The seventh variable that Collins and Porras (1994) identified was ‘‘evidence of self- improvement.’’ Time is the most critical resource in the knowledge-based organization. People at all levels spend their time doing four things: they Administer the business, that is, do jobs (‘‘A’’ work); they Build the business, that is, improve performance and fix systems or processes (‘‘B’’ work); they Cater to crises, that is, fight fires, fix problems (‘‘C’’ work); and they Do the dumb, that is, non- value-adding things (‘‘D’’ work). Figure 7 depicts how we spend our time.

Organizations that intend to achieve full potential will spend more time on B work. They will establish improvement cycles such as the Deming and Shewhart Plan-Do-Study-Act model. Rather than addressing ‘‘targets of opportunity,’’ ISEs will deploy improvement cycles that are thought through strategically, comprehensive in scope, and well integrated. Enterprise excellence models clearly indicate this. Systems thinking will be applied at the enterprise level. This has been the clear migratory path for the past 30 years, and it will continue to be. Our profession’s value proposition will focus on the special knowledge and skills the ISE brings to the quest for full potential.

In the more traditional model, ISE work is often detached from the work of transformation. ISE improvement efforts tend to be done outside the context of the enterprise improvement cycle, so they lack a clear causal connection to organizational business results (e.g., filling the treasure chest).

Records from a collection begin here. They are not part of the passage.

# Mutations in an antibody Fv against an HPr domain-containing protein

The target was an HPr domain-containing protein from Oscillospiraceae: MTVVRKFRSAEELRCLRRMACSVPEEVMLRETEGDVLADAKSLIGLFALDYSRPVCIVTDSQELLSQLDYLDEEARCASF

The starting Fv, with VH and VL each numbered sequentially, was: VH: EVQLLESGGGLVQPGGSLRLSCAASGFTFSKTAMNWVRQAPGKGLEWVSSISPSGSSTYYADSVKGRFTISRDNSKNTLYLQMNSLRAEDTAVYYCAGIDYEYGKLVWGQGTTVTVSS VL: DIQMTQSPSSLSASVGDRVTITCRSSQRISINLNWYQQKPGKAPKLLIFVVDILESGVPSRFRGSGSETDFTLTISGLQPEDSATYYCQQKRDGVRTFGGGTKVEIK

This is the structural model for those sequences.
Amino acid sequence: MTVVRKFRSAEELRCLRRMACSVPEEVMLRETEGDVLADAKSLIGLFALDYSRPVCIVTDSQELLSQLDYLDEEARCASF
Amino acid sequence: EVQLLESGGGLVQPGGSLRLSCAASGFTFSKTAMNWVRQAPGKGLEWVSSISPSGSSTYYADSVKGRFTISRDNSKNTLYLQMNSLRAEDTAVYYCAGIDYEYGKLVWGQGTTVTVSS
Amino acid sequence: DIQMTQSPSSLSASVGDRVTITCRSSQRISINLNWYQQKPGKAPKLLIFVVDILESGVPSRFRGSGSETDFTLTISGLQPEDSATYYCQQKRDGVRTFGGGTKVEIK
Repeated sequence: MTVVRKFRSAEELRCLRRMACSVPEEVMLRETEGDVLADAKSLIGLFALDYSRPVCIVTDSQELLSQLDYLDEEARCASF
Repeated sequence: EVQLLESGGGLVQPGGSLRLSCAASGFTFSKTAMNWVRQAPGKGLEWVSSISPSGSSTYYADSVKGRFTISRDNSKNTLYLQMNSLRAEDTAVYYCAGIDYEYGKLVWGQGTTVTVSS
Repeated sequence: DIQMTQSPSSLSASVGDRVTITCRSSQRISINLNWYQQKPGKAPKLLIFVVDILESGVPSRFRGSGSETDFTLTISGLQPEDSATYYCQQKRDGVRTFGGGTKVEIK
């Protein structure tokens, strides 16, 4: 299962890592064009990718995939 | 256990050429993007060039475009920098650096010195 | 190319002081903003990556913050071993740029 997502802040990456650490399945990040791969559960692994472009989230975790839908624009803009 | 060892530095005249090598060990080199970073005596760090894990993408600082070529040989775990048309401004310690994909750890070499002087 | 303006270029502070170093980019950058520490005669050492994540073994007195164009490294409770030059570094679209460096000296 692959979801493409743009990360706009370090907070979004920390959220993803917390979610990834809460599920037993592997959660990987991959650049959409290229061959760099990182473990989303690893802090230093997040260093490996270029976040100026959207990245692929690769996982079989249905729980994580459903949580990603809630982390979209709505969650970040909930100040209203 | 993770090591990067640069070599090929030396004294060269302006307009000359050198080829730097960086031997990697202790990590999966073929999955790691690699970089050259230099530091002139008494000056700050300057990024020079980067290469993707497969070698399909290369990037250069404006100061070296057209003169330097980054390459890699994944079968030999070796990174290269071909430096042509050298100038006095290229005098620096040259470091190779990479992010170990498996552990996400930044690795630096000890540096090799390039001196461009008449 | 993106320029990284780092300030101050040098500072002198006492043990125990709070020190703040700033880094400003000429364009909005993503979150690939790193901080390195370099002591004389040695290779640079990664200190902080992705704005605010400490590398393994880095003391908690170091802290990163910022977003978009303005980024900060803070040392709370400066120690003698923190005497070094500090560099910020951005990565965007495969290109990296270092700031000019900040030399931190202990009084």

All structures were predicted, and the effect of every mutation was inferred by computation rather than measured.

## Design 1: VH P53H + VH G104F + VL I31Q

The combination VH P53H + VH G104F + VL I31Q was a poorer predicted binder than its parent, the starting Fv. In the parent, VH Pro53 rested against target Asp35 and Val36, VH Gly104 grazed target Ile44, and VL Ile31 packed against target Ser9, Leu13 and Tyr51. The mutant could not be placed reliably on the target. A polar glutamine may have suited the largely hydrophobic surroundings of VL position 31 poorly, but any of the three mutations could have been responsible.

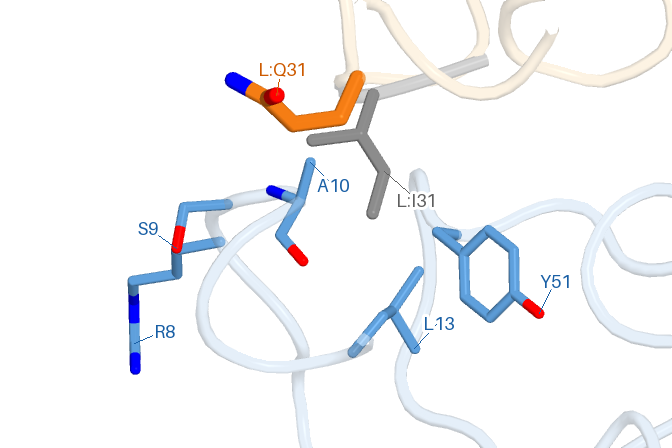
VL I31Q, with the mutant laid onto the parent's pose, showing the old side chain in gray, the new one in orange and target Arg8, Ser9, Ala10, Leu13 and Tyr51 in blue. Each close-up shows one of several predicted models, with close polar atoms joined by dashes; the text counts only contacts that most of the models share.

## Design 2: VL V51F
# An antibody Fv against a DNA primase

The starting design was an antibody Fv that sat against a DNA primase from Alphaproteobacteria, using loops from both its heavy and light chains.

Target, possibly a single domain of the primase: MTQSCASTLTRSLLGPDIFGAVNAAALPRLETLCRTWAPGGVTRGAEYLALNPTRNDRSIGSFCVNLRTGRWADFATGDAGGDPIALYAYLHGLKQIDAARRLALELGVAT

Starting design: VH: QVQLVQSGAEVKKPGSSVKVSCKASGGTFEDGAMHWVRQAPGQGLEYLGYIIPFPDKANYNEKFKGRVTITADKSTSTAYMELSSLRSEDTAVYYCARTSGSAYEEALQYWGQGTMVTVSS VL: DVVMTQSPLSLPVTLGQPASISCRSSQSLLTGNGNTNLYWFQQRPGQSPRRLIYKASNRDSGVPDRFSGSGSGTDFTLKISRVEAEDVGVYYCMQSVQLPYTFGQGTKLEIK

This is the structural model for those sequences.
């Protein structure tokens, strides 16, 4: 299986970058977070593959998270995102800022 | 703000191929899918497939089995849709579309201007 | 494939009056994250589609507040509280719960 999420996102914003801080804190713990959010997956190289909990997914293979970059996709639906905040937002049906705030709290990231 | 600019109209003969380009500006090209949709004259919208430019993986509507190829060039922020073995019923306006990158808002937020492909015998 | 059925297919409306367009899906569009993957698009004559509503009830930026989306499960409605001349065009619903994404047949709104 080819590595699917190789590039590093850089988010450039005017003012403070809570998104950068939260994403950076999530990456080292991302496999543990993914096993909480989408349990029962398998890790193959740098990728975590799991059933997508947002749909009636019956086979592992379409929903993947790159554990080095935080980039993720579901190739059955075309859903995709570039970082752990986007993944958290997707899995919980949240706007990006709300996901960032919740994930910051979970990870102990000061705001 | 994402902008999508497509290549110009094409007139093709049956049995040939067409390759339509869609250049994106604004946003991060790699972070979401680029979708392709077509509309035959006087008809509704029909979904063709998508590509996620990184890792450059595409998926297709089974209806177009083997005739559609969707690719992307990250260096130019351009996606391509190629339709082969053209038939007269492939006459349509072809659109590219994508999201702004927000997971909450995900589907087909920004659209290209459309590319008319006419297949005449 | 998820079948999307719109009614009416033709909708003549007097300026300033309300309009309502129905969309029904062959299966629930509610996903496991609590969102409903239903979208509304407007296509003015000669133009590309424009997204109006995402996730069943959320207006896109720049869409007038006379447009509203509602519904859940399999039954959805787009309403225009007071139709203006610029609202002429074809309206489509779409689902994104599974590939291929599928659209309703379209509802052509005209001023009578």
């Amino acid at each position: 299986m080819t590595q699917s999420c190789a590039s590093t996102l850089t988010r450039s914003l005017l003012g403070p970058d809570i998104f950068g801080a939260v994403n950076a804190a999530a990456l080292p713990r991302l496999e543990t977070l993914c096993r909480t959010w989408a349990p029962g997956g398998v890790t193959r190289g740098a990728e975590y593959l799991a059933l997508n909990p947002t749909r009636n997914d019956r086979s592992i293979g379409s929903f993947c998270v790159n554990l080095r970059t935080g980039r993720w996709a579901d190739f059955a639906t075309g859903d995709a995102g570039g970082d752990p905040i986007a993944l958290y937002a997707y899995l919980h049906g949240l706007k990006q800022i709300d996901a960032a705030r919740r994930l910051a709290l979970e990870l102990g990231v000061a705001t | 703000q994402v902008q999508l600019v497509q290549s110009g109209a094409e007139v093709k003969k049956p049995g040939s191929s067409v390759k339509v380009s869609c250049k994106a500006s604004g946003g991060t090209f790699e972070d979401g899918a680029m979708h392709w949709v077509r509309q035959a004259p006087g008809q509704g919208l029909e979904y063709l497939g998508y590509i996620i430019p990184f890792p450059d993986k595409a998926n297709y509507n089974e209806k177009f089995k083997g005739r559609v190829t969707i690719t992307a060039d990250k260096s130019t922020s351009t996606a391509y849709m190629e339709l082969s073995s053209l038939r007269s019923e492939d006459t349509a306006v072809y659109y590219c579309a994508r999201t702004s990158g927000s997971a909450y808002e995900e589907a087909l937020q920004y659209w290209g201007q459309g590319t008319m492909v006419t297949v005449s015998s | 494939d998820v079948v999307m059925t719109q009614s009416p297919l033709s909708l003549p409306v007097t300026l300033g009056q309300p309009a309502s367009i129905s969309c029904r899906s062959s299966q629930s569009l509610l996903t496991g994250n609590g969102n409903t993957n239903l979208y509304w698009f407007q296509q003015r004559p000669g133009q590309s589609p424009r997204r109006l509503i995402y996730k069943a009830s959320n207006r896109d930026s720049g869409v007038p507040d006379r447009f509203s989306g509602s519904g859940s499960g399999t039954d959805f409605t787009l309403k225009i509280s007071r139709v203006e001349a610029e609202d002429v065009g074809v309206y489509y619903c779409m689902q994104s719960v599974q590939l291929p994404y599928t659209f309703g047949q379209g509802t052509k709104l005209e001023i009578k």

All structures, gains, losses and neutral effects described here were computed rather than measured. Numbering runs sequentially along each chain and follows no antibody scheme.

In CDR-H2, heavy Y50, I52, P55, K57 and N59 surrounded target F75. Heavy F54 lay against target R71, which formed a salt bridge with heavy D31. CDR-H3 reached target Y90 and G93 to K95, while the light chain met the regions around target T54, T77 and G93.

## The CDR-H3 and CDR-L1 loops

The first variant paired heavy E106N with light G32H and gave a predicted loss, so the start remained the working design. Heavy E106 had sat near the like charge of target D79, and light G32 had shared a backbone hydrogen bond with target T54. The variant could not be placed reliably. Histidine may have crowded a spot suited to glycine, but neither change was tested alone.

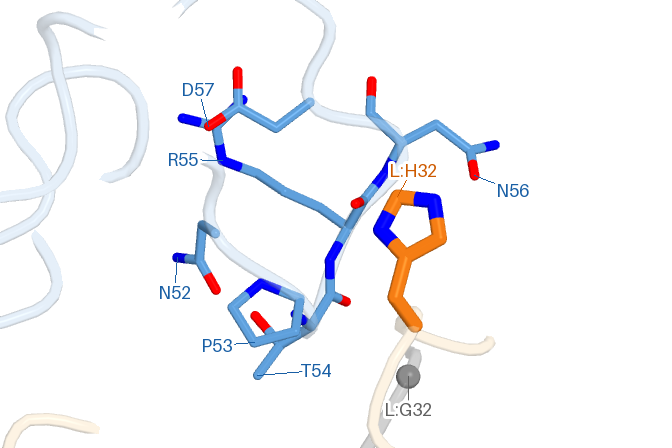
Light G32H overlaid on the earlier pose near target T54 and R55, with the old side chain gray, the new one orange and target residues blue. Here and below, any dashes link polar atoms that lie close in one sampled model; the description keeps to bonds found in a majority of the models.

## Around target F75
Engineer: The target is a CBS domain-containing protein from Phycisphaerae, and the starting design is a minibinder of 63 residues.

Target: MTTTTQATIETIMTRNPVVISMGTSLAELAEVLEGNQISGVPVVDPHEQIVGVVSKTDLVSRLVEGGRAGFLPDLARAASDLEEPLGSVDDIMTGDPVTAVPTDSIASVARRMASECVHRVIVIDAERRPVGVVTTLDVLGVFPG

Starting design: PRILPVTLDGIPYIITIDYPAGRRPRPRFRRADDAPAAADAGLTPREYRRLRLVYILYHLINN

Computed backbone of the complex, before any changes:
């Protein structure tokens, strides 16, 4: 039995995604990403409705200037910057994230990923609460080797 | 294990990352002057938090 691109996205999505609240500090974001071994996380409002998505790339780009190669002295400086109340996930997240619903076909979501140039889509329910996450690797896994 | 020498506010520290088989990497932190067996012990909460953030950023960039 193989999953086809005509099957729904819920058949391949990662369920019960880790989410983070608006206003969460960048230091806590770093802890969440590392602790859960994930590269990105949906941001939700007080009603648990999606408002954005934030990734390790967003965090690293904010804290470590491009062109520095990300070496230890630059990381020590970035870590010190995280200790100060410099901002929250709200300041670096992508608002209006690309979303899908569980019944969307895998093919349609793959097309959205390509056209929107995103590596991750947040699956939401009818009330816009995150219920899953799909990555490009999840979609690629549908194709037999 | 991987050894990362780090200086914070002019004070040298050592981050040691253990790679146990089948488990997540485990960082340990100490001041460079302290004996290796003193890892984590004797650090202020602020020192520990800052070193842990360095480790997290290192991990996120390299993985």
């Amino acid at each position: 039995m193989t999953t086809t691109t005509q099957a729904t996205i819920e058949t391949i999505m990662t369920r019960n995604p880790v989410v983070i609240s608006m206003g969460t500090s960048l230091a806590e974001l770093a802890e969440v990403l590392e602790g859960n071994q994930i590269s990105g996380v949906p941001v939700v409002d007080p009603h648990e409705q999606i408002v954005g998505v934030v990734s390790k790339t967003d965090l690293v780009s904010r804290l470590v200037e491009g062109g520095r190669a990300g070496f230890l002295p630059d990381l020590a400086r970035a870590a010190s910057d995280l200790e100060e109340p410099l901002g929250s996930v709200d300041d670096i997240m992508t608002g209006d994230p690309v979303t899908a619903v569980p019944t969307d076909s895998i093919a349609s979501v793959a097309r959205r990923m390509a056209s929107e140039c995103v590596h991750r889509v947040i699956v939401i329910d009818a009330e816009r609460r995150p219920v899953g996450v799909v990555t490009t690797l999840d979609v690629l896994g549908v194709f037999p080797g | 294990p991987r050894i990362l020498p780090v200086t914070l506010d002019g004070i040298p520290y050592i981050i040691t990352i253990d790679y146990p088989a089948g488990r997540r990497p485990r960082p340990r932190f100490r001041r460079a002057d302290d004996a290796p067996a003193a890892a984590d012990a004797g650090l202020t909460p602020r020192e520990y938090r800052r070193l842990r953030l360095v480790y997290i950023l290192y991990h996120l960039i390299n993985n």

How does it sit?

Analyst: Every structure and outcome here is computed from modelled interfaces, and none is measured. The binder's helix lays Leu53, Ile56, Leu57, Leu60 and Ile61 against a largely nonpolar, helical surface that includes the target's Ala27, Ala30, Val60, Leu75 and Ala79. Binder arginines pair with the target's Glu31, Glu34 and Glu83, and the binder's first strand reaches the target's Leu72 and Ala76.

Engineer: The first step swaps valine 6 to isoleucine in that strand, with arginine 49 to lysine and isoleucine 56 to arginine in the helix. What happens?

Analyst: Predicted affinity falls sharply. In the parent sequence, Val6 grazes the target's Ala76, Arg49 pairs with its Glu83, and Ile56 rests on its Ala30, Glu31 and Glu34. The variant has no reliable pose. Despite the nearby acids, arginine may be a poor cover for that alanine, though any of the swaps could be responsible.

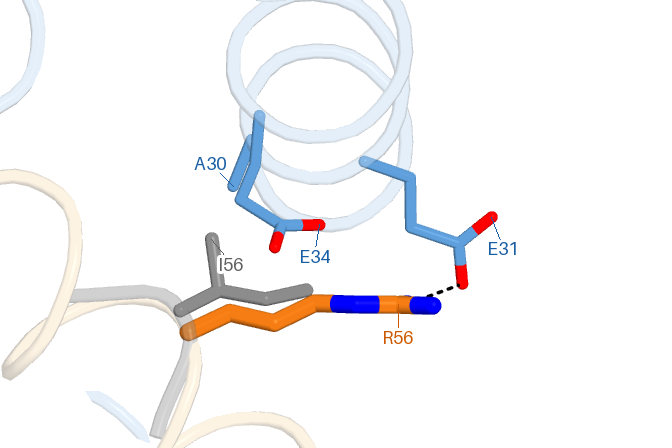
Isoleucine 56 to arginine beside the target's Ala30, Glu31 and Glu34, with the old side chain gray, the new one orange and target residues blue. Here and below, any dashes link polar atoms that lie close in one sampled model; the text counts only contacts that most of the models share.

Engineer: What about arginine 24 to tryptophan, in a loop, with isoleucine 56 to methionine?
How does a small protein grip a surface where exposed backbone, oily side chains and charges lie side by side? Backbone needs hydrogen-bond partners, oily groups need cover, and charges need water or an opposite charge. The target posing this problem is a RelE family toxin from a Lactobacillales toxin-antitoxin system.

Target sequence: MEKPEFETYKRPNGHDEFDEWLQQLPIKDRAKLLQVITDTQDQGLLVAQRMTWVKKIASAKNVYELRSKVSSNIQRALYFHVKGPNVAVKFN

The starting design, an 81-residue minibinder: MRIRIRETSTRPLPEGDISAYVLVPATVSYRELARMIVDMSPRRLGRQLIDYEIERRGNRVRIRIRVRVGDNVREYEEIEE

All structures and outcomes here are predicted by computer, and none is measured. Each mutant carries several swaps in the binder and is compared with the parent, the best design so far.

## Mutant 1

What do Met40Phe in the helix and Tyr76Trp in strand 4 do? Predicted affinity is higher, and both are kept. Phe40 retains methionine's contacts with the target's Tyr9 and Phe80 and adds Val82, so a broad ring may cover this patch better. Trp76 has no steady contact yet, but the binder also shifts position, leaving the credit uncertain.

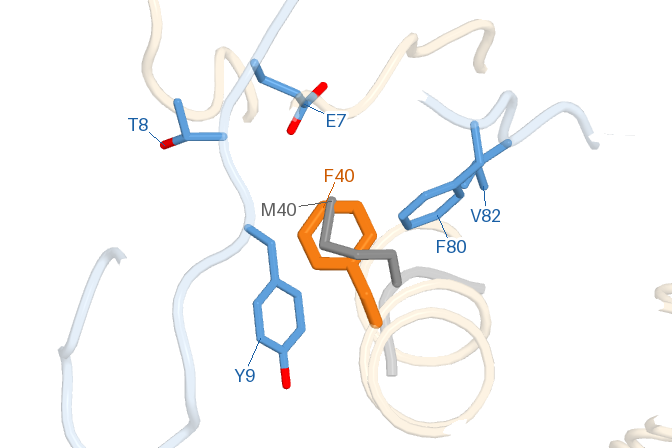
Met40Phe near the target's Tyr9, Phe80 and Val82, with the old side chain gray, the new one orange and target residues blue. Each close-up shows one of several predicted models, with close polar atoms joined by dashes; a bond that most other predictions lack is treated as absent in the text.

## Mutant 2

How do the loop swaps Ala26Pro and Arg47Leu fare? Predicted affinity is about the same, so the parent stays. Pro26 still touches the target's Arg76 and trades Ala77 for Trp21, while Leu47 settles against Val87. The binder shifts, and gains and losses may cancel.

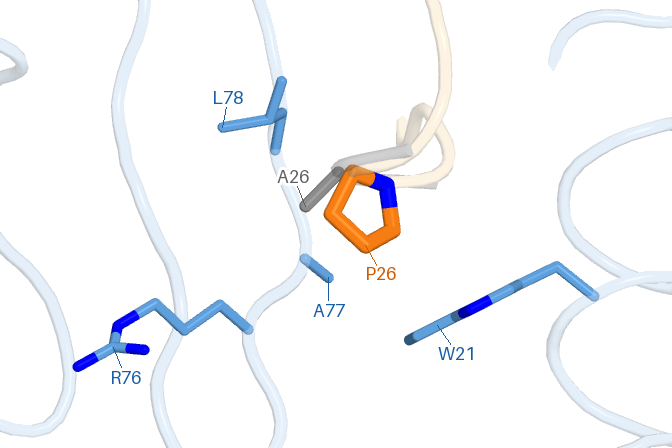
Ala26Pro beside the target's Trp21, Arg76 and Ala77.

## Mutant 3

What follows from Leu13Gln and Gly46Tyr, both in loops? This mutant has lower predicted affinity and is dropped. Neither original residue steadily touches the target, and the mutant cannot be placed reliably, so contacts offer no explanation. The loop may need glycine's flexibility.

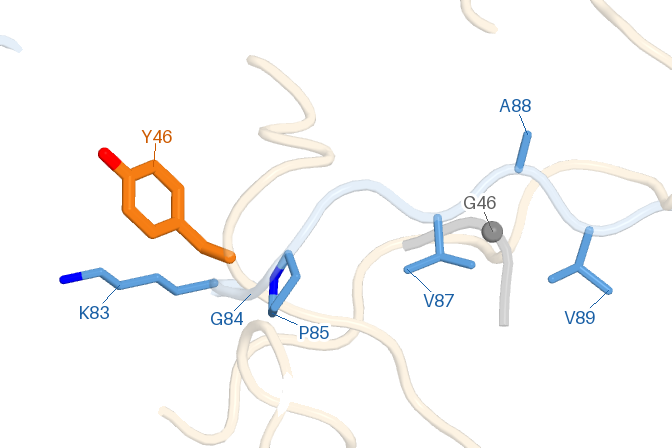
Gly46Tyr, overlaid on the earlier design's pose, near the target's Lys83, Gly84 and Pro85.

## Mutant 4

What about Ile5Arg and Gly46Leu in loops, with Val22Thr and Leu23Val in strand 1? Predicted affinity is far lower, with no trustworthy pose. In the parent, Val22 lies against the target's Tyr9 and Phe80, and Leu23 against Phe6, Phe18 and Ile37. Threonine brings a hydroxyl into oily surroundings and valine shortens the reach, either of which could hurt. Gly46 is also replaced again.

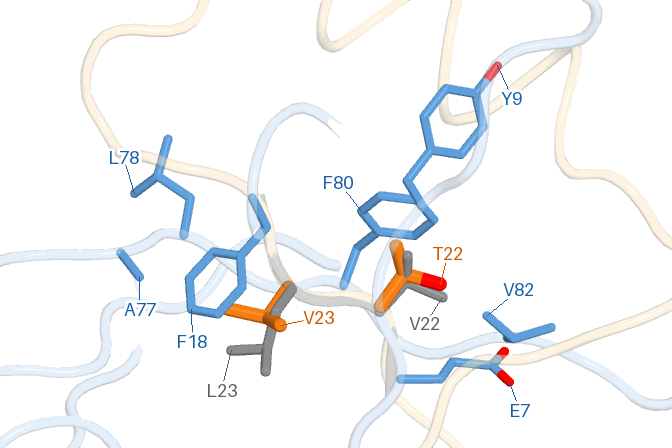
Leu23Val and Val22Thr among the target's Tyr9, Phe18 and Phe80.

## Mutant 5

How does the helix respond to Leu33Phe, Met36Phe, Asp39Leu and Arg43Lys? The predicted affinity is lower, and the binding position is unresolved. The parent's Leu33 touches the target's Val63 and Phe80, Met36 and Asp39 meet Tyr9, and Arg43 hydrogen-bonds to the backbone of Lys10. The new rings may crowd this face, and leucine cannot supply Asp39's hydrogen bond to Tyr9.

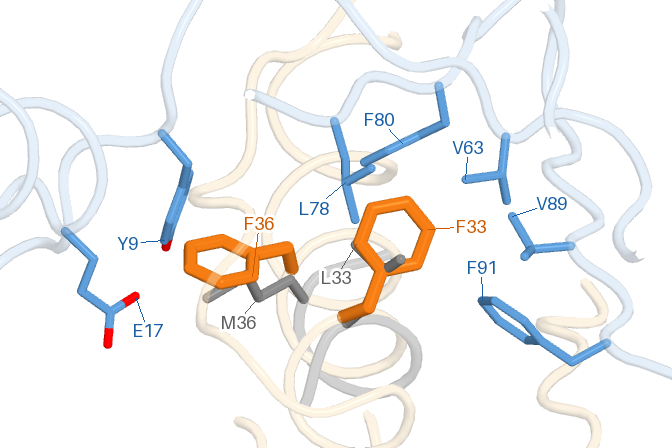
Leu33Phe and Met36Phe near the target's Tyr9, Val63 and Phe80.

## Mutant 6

So the big implication for ISEs in the next several decades is that they must think enterprise, think total systems, and be connected to the enterprise improvement cycle. ISEs cannot afford to (sub)optimize targeted subsystems at the expense of the larger system, and they cannot afford to be isolated from the large-scale transformation work that characterizes the full potential organization. We might go a bit further and suggest that increasingly ISEs are going to be challenged to prescribe migration paths that move an organizational system toward full potential at a faster rate.